Work instructions – Retype, word for word, every line of the records below starting at the one that contains "# Designing an" and ending at the one that contains "Folding the sequences"; include both of those lines and nothing more.

[Extracted records]
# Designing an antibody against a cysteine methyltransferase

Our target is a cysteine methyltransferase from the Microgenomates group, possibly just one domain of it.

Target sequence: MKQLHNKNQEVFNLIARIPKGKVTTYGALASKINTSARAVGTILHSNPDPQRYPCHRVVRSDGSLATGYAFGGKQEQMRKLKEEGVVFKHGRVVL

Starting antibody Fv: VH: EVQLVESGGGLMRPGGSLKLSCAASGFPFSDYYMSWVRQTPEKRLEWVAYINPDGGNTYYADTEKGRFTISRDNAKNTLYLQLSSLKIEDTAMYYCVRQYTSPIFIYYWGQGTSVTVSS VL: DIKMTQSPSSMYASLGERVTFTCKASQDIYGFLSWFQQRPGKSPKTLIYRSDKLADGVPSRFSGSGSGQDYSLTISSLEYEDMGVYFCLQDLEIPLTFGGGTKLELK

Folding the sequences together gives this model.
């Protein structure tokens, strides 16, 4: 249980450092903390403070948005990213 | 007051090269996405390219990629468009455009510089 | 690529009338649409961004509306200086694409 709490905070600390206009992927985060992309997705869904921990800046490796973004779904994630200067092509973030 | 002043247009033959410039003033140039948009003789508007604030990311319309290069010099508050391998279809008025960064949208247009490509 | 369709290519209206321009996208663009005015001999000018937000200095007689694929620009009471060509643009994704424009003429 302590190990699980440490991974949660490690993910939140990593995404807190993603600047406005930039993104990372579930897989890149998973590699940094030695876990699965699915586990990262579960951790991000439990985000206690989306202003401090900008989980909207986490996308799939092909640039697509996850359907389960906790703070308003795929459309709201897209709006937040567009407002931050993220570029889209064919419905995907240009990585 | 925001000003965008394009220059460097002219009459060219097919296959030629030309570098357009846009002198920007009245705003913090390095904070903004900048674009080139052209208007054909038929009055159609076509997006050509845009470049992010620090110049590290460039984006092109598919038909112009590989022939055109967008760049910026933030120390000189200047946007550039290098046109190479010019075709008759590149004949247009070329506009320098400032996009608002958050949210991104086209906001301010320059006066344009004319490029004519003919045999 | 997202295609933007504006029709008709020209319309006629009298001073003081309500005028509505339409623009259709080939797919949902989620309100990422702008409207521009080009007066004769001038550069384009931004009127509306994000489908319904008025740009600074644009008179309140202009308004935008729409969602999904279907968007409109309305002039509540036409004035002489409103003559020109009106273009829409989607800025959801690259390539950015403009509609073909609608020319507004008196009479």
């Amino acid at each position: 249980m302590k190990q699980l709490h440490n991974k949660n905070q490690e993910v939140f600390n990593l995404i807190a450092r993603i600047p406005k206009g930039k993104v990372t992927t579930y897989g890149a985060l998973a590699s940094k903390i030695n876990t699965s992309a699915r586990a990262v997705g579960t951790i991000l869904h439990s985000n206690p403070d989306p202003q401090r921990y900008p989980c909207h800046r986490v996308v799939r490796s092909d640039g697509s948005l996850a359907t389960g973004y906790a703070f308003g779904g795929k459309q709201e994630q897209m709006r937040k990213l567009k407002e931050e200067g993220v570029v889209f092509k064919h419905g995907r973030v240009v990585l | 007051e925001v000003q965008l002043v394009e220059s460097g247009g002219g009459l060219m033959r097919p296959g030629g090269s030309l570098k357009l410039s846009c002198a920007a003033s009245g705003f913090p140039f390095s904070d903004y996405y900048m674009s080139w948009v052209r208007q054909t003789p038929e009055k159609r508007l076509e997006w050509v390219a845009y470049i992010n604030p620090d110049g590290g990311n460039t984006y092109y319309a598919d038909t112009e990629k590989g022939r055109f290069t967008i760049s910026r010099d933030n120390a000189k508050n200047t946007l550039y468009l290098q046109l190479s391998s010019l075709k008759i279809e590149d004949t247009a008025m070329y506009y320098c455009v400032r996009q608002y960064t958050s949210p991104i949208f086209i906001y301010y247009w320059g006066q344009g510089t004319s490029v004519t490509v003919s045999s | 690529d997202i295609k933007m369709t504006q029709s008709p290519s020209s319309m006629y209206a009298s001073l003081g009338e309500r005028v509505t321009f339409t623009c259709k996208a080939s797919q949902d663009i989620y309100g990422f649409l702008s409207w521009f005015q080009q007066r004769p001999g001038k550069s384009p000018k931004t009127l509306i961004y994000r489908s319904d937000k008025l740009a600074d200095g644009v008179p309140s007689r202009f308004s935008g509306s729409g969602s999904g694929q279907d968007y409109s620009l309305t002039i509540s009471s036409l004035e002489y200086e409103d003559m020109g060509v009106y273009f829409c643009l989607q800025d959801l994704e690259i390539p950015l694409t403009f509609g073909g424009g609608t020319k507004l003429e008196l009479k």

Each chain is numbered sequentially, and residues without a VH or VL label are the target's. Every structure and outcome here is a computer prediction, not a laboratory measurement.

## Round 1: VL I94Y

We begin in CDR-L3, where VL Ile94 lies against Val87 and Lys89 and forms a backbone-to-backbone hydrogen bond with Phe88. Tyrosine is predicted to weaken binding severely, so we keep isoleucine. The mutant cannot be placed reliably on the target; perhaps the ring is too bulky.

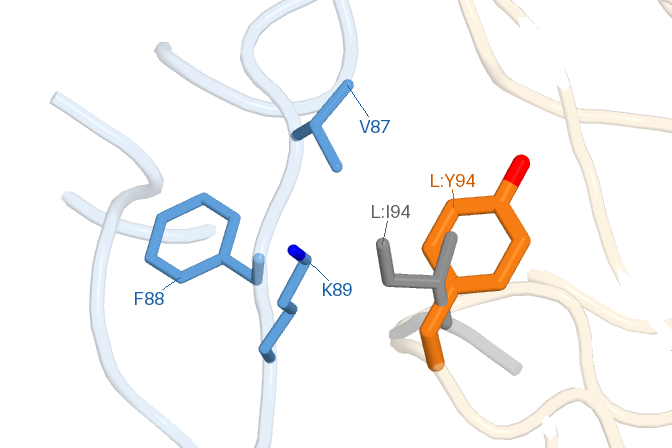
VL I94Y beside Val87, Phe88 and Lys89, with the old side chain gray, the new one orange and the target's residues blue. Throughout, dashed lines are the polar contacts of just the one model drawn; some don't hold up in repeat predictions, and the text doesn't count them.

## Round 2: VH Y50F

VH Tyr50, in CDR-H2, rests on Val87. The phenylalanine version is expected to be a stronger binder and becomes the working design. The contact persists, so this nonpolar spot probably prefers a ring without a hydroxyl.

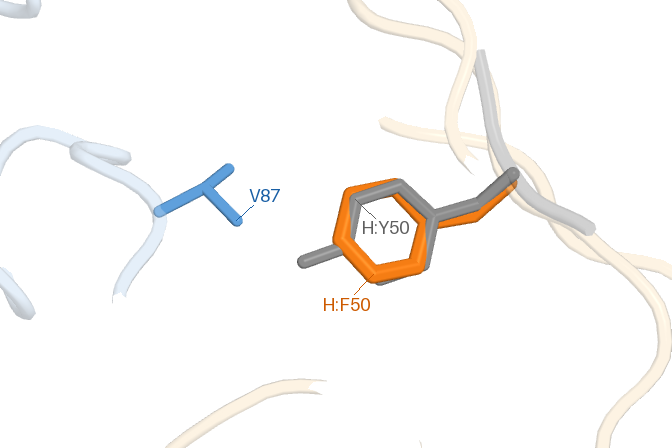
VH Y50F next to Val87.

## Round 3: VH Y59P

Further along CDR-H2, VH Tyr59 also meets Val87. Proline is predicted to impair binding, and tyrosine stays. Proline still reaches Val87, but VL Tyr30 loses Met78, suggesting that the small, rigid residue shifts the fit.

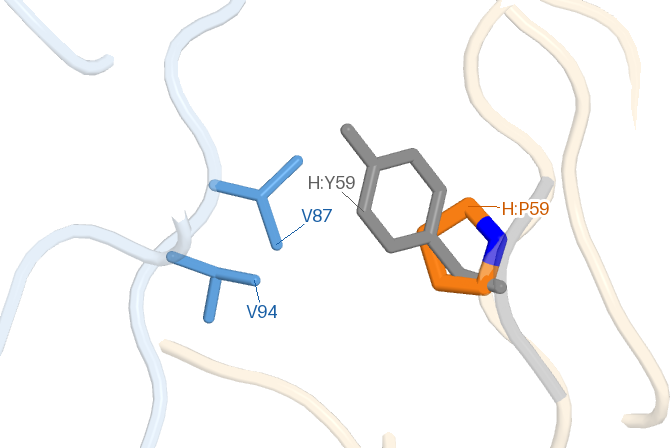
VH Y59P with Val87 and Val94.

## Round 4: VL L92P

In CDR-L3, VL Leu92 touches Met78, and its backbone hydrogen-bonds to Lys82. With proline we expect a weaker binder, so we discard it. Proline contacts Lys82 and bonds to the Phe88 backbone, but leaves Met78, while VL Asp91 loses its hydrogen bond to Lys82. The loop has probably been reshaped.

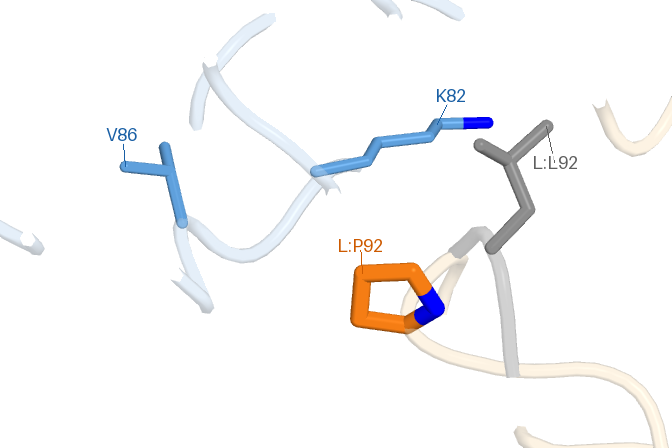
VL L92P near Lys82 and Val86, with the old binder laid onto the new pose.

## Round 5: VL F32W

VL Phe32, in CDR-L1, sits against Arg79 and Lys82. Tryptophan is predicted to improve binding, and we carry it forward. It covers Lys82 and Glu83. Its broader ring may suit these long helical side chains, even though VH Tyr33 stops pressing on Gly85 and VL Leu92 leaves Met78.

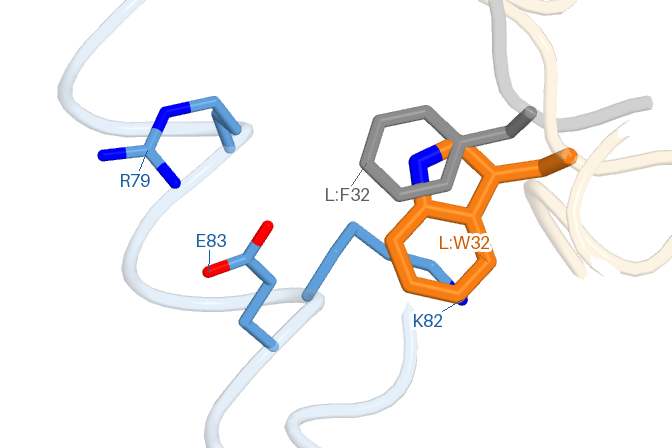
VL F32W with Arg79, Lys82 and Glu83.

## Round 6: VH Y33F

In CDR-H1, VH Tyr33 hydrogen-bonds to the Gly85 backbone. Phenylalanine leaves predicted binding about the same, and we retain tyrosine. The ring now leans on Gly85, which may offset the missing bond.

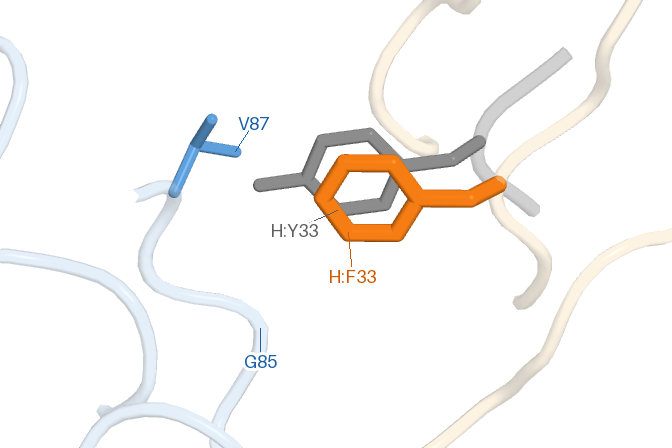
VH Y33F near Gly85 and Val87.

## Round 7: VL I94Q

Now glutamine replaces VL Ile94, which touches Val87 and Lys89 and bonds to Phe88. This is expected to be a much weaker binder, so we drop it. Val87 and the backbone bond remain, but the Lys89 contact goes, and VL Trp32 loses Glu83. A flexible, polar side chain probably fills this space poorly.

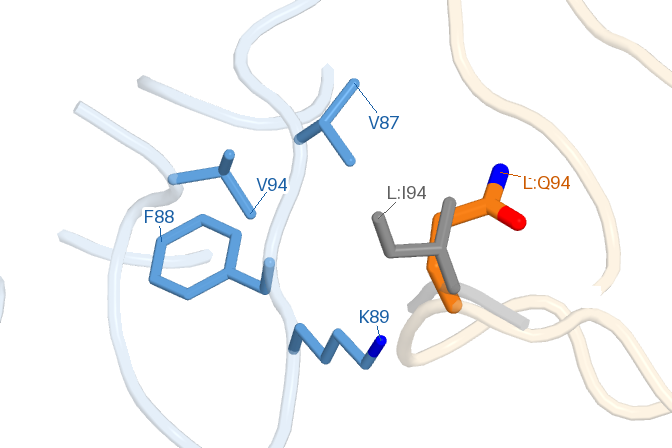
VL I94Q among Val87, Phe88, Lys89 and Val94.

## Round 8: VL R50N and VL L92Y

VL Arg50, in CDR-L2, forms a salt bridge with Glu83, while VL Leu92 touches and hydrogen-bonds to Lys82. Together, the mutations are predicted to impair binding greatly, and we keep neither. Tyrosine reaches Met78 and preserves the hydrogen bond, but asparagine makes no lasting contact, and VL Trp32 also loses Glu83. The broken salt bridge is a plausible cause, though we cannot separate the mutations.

* * *

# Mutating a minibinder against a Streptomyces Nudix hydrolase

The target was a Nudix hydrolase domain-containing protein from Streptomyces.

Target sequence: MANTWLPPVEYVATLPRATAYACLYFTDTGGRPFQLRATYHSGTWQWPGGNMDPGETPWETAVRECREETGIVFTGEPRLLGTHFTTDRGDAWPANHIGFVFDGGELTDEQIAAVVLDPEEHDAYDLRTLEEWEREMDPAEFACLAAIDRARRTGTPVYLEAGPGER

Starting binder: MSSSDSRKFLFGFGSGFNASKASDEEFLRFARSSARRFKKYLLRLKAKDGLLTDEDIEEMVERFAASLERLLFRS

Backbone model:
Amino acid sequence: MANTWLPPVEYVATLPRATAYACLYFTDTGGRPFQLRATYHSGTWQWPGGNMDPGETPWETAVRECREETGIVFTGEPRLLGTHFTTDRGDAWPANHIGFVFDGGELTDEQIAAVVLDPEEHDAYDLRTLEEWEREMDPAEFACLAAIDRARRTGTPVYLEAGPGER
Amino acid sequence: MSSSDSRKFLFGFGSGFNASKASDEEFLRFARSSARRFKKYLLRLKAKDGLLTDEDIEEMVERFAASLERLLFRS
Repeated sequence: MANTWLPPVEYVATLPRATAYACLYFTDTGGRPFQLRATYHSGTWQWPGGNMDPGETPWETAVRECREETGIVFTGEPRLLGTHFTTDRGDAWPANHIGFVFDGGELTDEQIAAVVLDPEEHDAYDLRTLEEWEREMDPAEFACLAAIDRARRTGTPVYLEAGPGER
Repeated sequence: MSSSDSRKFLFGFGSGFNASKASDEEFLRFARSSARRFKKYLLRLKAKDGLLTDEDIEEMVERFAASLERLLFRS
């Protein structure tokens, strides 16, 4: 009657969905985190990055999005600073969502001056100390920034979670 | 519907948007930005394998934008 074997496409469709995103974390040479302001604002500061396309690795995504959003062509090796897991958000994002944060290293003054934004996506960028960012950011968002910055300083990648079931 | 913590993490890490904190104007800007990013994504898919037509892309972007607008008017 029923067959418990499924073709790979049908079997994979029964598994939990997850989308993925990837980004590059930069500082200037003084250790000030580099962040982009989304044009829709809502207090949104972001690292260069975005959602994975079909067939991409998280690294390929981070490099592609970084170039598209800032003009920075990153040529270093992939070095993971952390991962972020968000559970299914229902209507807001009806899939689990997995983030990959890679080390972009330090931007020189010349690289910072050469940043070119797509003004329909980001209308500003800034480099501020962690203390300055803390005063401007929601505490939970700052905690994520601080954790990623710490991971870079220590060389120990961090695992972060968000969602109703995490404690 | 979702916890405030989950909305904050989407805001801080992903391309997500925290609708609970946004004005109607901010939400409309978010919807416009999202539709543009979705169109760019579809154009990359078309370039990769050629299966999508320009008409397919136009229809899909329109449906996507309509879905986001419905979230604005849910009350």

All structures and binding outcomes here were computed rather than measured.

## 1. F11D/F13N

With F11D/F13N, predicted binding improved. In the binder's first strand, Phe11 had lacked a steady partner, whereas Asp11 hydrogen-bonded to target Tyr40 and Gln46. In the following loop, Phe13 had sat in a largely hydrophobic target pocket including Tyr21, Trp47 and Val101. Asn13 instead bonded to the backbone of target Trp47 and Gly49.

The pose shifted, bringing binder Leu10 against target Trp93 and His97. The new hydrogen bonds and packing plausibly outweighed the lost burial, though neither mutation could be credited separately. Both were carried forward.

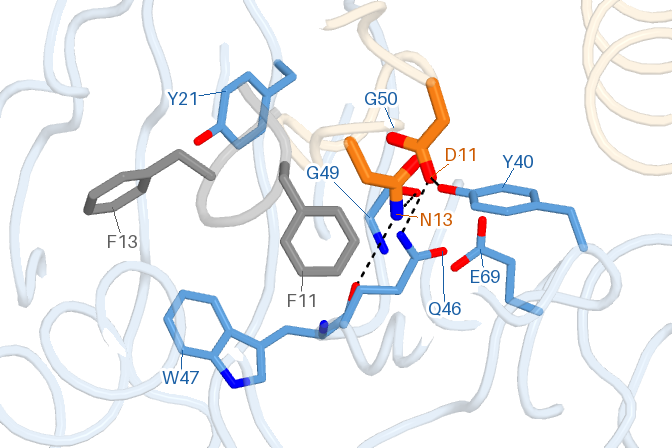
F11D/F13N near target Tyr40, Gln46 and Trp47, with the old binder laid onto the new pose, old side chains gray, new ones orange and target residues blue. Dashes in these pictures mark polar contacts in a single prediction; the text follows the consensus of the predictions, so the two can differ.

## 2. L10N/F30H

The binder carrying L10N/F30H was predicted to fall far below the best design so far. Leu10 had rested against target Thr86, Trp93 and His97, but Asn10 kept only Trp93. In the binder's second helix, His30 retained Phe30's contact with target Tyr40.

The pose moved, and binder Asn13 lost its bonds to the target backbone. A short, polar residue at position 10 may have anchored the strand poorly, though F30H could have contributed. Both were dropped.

Result –
# Designing an antibody against a cysteine methyltransferase

Our target is a cysteine methyltransferase from the Microgenomates group, possibly just one domain of it.

Target sequence: MKQLHNKNQEVFNLIARIPKGKVTTYGALASKINTSARAVGTILHSNPDPQRYPCHRVVRSDGSLATGYAFGGKQEQMRKLKEEGVVFKHGRVVL

Starting antibody Fv: VH: EVQLVESGGGLMRPGGSLKLSCAASGFPFSDYYMSWVRQTPEKRLEWVAYINPDGGNTYYADTEKGRFTISRDNAKNTLYLQLSSLKIEDTAMYYCVRQYTSPIFIYYWGQGTSVTVSS VL: DIKMTQSPSSMYASLGERVTFTCKASQDIYGFLSWFQQRPGKSPKTLIYRSDKLADGVPSRFSGSGSGQDYSLTISSLEYEDMGVYFCLQDLEIPLTFGGGTKLELK

Folding the sequences together gives this model.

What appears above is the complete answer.